赵充国牵着娜绮丝下车,一同漫步在街道,楼兰街道布满鲜花,被娜绮丝收编的黑甲军也披红挂绿守卫在城头。
婚礼持续了三天,大汉与楼兰两国军队相处融洽,就在第三天时,一名衣衫褴褛身着赭色衣服的男子,拄着拐杖跌跌撞撞来到人群中,见到赵充国便晕倒在地。
赵充国赶忙上前扶起,见男子嘴唇干裂,许是太久没喝水,于是急忙舀了一瓢水灌入口中,那名男子许久才苏醒,见到赵充国便用微弱的声音断断续续地说道:“韩......韩增卫王让......让我来报信,他......他被奸人所害,现.....现在被打入死囚牢,加尔巴世尊已经......已经死了!”

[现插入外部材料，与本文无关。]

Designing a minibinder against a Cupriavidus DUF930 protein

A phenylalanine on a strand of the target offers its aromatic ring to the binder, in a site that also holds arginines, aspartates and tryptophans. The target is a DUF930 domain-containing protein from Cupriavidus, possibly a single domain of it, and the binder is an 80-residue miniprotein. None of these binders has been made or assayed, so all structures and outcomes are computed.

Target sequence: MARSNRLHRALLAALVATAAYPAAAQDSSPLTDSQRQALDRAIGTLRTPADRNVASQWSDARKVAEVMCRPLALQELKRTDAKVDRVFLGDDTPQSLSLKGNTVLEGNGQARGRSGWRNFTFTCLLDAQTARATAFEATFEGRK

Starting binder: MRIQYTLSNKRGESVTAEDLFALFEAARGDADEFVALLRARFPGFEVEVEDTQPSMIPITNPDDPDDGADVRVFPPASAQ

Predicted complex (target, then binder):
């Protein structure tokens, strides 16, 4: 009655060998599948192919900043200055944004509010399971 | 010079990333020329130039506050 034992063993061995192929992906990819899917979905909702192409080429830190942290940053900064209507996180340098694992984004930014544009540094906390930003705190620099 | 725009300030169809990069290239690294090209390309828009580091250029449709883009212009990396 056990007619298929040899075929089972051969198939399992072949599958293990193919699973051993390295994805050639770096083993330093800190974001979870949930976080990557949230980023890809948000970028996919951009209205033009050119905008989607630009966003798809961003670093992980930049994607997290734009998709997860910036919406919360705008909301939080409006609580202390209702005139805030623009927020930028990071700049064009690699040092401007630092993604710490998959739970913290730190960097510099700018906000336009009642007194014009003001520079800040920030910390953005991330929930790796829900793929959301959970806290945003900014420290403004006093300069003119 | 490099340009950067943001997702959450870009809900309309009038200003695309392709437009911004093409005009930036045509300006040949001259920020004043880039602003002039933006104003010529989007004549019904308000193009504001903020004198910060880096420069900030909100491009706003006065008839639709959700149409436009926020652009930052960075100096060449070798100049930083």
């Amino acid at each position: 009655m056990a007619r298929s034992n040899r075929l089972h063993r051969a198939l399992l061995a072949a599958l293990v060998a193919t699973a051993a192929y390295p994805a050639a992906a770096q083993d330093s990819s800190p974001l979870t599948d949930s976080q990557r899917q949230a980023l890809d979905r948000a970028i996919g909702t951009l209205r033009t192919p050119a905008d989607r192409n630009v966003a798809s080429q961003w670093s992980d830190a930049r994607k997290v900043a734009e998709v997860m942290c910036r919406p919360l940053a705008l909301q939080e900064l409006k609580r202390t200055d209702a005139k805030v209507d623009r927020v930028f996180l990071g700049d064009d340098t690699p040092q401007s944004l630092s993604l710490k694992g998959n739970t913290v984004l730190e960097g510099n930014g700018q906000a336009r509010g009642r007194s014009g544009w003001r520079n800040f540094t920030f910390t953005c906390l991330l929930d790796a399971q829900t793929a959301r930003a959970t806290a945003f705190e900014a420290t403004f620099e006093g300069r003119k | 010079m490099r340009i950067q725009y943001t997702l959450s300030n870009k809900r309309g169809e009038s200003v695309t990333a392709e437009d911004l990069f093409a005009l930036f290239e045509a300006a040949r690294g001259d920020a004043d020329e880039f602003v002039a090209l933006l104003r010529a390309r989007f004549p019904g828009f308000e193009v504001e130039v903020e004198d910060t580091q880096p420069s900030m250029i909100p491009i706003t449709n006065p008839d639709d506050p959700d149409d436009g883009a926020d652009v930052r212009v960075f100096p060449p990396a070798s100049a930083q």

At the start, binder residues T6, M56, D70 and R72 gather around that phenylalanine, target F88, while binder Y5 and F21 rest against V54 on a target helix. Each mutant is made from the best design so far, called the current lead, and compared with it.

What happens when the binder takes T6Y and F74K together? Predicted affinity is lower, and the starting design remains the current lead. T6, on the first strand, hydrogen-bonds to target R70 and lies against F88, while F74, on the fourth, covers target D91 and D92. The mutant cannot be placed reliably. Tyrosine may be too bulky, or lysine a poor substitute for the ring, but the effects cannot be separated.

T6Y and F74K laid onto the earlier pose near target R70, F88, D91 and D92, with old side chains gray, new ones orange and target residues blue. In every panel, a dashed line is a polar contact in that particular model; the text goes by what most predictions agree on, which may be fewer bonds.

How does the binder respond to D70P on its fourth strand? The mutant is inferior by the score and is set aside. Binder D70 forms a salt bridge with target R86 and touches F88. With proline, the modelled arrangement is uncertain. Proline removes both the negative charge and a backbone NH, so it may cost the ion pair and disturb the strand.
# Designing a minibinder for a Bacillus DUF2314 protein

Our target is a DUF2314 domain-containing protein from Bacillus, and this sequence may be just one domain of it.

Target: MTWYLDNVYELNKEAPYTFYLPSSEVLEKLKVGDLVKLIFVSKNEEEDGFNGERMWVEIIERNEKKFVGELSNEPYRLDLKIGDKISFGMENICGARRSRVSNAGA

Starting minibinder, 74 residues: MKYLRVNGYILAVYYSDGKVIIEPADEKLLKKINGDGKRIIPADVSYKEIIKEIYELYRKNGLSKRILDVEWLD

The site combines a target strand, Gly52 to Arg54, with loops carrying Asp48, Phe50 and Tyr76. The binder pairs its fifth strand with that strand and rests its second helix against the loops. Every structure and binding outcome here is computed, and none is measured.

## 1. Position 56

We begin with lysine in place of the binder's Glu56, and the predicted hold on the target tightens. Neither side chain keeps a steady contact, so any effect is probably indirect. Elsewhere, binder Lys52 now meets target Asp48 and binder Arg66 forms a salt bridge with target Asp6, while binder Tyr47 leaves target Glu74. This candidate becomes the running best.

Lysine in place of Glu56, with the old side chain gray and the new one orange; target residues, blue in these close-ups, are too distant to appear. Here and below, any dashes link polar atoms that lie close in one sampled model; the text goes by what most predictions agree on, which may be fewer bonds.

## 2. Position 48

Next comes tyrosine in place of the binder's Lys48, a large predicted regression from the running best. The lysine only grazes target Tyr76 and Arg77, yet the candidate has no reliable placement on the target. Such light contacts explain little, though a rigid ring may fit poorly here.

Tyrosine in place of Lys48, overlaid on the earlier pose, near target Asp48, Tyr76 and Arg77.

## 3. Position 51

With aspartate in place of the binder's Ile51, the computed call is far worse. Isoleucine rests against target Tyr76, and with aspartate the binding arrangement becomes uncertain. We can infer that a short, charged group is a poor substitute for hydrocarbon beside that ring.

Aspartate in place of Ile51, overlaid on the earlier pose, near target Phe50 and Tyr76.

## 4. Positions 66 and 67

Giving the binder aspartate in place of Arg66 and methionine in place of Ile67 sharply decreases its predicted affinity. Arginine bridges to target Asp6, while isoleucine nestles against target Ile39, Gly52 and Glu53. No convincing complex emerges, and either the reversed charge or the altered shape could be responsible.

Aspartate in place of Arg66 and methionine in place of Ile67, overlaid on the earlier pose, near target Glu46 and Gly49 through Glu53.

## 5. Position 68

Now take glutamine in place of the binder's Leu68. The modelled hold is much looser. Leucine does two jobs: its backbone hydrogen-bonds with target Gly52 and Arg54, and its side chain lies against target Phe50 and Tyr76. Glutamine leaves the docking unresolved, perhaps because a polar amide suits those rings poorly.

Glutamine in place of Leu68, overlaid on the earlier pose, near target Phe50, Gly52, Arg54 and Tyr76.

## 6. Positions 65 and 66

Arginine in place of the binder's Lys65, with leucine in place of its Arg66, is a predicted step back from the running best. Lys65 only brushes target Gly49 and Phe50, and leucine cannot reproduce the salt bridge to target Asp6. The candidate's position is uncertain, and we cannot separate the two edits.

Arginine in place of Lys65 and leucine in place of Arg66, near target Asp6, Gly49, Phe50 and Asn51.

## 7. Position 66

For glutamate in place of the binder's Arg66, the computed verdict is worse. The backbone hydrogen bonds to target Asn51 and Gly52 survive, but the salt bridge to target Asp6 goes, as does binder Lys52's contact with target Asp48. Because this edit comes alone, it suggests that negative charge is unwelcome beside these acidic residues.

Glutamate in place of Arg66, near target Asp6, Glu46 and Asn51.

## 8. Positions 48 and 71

“什么?这才过了几个月,加尔巴世尊竟然过世,四弟还被打入死囚牢,如今是生是死也未可知!”
“我也是历尽.....千辛万苦.....才逃出来的!”
赵充国与范明友都不敢相信,可是见来人手持拜火教令牌不得不信!
“报!”
“讲!”
“据车师国汉使传来线报,匈奴王乌师庐率大军劫掠车师国后向西而去,随后大兵压境,威胁大宛国,大宛国国主昧蔡被贵族杀死,那些拥立的人见风使舵,另外立蝉封为王,又投靠了匈奴!”
李广利听闻这个消息,犹如当头被浇了一盆冷水,不出所料的话,此时西域各国肯定大受震动,天山以北都倒向了乌师庐麾下,天山以南各国必定人心惶惶,蠢蠢欲动,如果不彻底击败乌师庐,那么此次西征将前功尽弃!